Another important limitation in our multivariate analyses is that the significant effect of stiffness was driven by mouse strains. This group effect is consistent with our two previous studies [6, 8], showing high lung elastance and low methacholine responsiveness in C57BL/6 mice and, inversely, low lung elastance and high methacholine responsiveness in BALB/c mice. However, it also implies that what we are reporting herein are mere associations. Any other features than lung stiffness that are strikingly different between these two mouse strains may potentially explained, partially or totally, their markedly different levels of response to methacholine.

We thus proposed that the greater lung tissue compliance of BALB/c mice predisposes to excessive airway narrowing because it reduces the load impeding smooth muscle shortening, which may then yield a catastrophic response to methacholine when combined with other ‘asthmatic’ lung alterations (Fig. 2). Inversely, the stiffer lung tissue of C57BL/6 mice should protect against airway narrowing by increasing the load impeding smooth muscle shortening, thereby mitigating the methacholine response, especially in the context of experimental asthma.

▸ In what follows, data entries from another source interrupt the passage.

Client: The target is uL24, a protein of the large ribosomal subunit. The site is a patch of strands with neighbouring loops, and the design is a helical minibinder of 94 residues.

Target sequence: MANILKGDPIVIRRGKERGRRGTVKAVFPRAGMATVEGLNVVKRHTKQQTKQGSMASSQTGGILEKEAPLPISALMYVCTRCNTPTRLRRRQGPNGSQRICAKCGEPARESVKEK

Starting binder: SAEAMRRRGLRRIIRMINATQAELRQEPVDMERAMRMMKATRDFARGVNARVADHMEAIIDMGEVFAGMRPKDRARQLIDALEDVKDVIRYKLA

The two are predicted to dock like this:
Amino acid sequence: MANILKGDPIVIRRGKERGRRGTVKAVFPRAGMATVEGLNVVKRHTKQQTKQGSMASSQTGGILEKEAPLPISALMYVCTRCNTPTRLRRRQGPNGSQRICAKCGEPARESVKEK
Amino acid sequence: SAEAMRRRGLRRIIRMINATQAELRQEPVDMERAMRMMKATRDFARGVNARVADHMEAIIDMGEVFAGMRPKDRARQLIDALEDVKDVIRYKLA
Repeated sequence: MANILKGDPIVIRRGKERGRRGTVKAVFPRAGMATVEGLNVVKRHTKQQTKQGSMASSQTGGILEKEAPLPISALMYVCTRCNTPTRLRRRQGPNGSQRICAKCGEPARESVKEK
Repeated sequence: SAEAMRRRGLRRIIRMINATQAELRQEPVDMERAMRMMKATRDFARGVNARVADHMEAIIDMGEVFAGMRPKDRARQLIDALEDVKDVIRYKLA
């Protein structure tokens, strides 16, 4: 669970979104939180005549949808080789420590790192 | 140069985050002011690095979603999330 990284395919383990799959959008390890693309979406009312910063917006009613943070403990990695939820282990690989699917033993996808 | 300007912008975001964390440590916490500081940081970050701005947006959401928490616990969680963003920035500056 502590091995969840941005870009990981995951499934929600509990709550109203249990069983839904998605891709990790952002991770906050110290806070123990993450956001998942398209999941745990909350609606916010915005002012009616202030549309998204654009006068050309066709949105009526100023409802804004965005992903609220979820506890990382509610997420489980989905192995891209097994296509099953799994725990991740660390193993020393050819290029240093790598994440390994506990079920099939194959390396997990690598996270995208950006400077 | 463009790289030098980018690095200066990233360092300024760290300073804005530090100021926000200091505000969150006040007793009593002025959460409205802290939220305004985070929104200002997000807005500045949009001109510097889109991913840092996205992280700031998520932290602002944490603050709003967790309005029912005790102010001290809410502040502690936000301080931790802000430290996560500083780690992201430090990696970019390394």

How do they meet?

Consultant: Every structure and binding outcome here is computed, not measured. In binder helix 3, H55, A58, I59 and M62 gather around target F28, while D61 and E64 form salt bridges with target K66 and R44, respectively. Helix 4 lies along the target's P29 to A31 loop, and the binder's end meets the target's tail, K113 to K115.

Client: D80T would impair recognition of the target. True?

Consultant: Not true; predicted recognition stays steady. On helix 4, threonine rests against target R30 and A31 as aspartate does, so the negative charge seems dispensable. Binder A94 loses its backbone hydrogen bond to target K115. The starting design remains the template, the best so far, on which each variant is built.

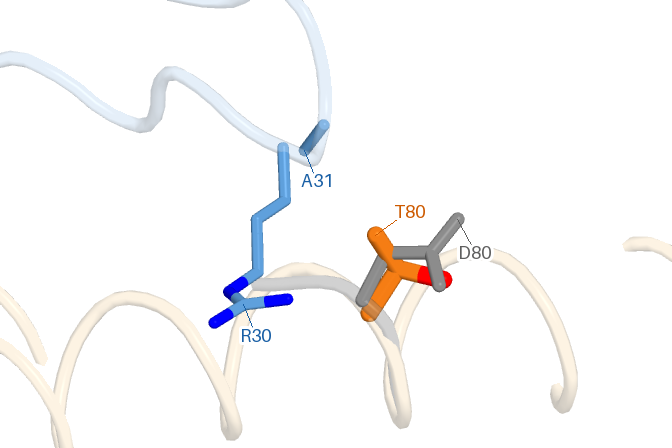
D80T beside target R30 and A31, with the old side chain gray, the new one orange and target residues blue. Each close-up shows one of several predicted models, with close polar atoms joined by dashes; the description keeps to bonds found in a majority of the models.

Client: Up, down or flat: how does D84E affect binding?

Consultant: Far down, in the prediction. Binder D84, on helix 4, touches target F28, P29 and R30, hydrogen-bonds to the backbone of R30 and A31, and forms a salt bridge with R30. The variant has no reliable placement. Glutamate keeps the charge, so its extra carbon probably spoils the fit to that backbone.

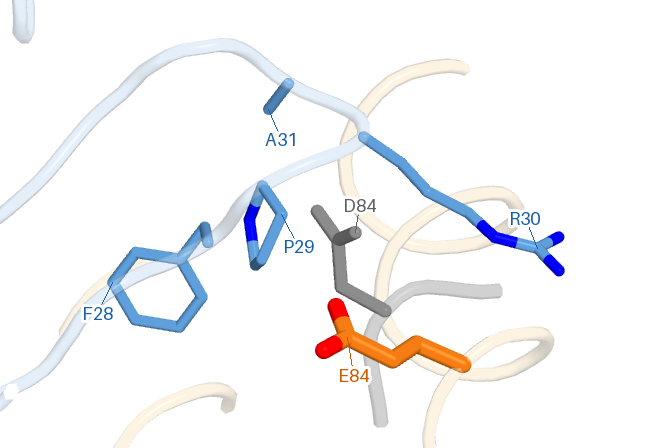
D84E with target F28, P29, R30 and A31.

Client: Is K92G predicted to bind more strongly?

The catastrophic response to nebulized methacholine in BALB/c mice with experimental asthma stems from a more compliant lung tissue, conspiring with inflammatory obstruction during smooth muscle shortening to promote excessive luminal airway narrowing. Spring thickness represents parenchymal lung stiffness. Mucus/inflammation, lamina propria and muscle are yellow, grey, and black, respectively

It is worth mentioning that human asthma is not typically associated with altered lung tissue compliance. Exceptions exist though. More persistent and severe asthma, often in the elderly, is sometimes associated with increased lung compliance [27,28,29,30,31,32]. Perhaps the BALB/c would be a good choice of mouse strains for studying hyperresponsiveness in this subgroup of asthmatics, or in subgroups presenting emphysema, such as in patients with an asthma-COPD overlap syndrome. Nonetheless, an important cause of hyperresponsiveness in BALB/c mice with experimental asthma may be irrelevant to hyperresponsiveness in most asthmatic individuals. This also suggests that even if a specific trait, such as hyperresponsiveness, resembles human asthma in a mouse strain, the underlying causes are not necessarily the same.